You can think of TDD moves as progress-oriented, stabilizing, or neutral.
Progress-oriented moves: Preparatory Refactoring, Red+Green, Generalization, Upgrade Dependency.
Stabilizing moves: Refactoring to Improve design, Confirmatory Test.
Neutral moves: Push/Pop Test Context, Explore/Study, Spike.
A stable base is critical to TDD. Create a context that supports it: collaboration, source control, continuous integration, continuous deployment, etc.

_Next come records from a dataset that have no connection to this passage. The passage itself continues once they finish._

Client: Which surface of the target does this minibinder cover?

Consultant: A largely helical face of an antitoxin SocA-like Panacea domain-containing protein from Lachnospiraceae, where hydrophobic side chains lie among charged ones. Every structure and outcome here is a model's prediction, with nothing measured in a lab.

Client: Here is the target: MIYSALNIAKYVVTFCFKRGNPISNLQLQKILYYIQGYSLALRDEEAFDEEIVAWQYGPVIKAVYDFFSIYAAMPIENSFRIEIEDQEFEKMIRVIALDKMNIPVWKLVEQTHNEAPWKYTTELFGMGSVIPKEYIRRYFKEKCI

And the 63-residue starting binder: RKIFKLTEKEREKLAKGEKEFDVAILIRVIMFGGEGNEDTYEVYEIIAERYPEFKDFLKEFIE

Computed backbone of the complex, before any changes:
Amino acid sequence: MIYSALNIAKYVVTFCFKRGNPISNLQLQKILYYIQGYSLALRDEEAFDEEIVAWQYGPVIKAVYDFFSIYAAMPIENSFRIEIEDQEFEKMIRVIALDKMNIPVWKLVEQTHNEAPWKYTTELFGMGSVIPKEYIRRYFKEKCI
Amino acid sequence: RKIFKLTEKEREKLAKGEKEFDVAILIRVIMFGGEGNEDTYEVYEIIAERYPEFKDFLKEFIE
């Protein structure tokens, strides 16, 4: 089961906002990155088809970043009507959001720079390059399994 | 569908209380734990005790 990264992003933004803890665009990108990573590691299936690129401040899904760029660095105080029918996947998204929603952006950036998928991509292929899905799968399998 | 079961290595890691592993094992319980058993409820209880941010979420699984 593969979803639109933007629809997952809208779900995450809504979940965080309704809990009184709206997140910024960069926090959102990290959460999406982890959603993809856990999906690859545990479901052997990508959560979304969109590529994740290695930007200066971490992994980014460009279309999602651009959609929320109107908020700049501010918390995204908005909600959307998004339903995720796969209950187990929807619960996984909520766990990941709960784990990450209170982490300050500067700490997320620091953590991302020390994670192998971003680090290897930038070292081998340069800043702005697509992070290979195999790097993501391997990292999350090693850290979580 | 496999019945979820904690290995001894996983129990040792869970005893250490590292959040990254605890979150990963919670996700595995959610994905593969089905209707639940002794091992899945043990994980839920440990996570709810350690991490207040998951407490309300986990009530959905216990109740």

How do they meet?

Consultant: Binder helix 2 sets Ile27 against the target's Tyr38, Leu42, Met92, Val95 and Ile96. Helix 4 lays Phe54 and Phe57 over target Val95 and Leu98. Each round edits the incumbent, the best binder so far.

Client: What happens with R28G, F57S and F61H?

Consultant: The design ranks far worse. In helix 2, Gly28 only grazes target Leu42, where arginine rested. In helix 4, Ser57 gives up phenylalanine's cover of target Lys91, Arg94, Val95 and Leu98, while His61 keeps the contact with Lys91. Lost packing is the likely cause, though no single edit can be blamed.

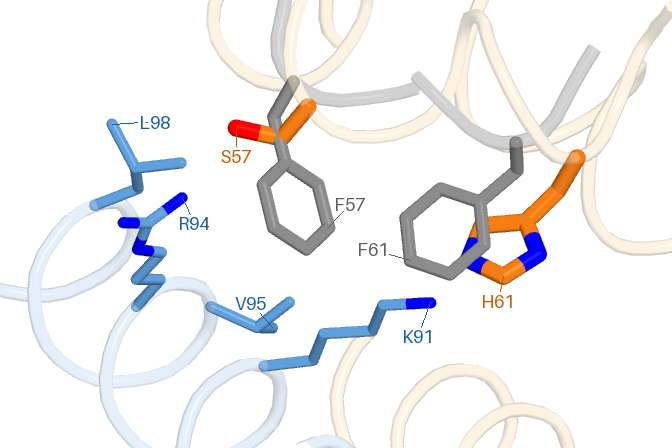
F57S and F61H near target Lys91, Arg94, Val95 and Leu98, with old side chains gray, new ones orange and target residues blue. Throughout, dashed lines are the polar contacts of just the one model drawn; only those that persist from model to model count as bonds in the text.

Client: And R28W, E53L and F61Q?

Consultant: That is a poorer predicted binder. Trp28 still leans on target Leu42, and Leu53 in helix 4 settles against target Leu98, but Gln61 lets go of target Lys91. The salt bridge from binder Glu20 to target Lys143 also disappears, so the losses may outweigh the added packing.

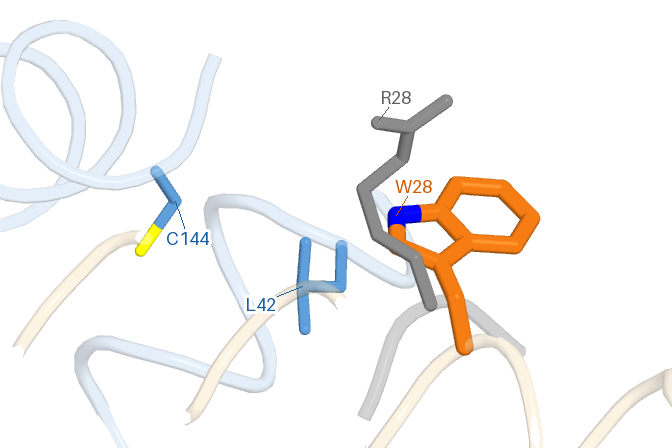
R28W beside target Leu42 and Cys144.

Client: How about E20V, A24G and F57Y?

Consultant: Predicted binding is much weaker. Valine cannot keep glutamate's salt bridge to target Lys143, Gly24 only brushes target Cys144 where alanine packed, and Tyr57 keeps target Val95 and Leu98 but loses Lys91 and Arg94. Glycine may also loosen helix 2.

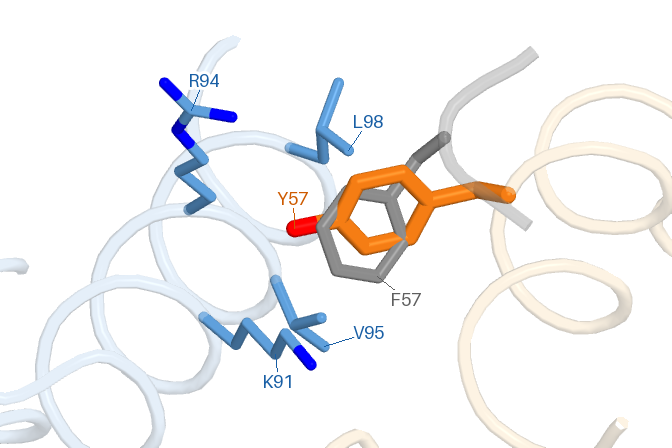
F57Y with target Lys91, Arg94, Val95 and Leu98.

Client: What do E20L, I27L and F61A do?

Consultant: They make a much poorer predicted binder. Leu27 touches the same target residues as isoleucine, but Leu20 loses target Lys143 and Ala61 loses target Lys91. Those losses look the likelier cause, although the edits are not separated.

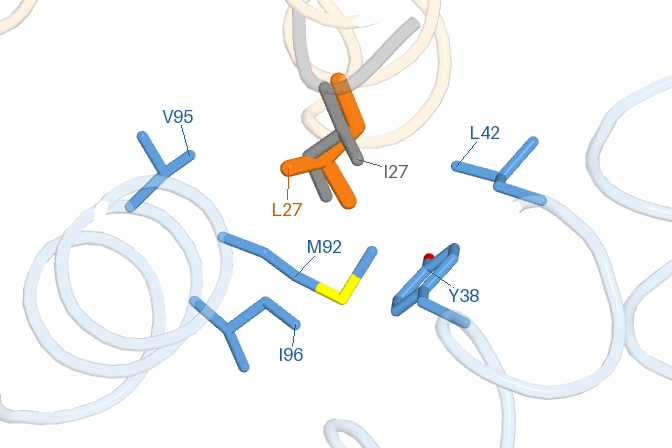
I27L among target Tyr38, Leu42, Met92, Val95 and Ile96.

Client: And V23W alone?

With TDD done well, you have an evolutionary approach that’s never more than half a move away from a working system.
References
Beck, Kent. “test && commit || revert”. Retrieved 2021-02-15.
Beck, Kent. Test-Driven Development: By Example.
Fowler, Martin. “An example of preparatory refactoring”. Retrieved 2021-02-15.
Fowler, Martin. “Workflows of Refactoring”. Retrieved 2021-02-15.
Hill, Mike. “Optimizing a Program (and Programming” . Retrieved 2021-02-16.
Marick, Brian. “XP’s Tuning Mechanism: Operational Stability + Triggered Disruption“. Retrieved 2021-03-11. [From followup discussion on Twitter.]
Marick, Brian. “Cheating Decline: Acting Now to Let You Program Well for a Really Long Time“. Retrieved 2021-03-11. [From followup discussion on Twitter.] TDD discussion starting at 36:30.
Ottinger, Tim. “What’s this about Micro-commits?”. Retrieved 2021-02-15.
Wake, Bill. “Ratchets Capture Progress: Steps to Continuous Integration”. Retrieved 2021-02-15.
Wake, Bill. “TDD, TCR, and Frequent Commits”. Retrieved 2021-02-15.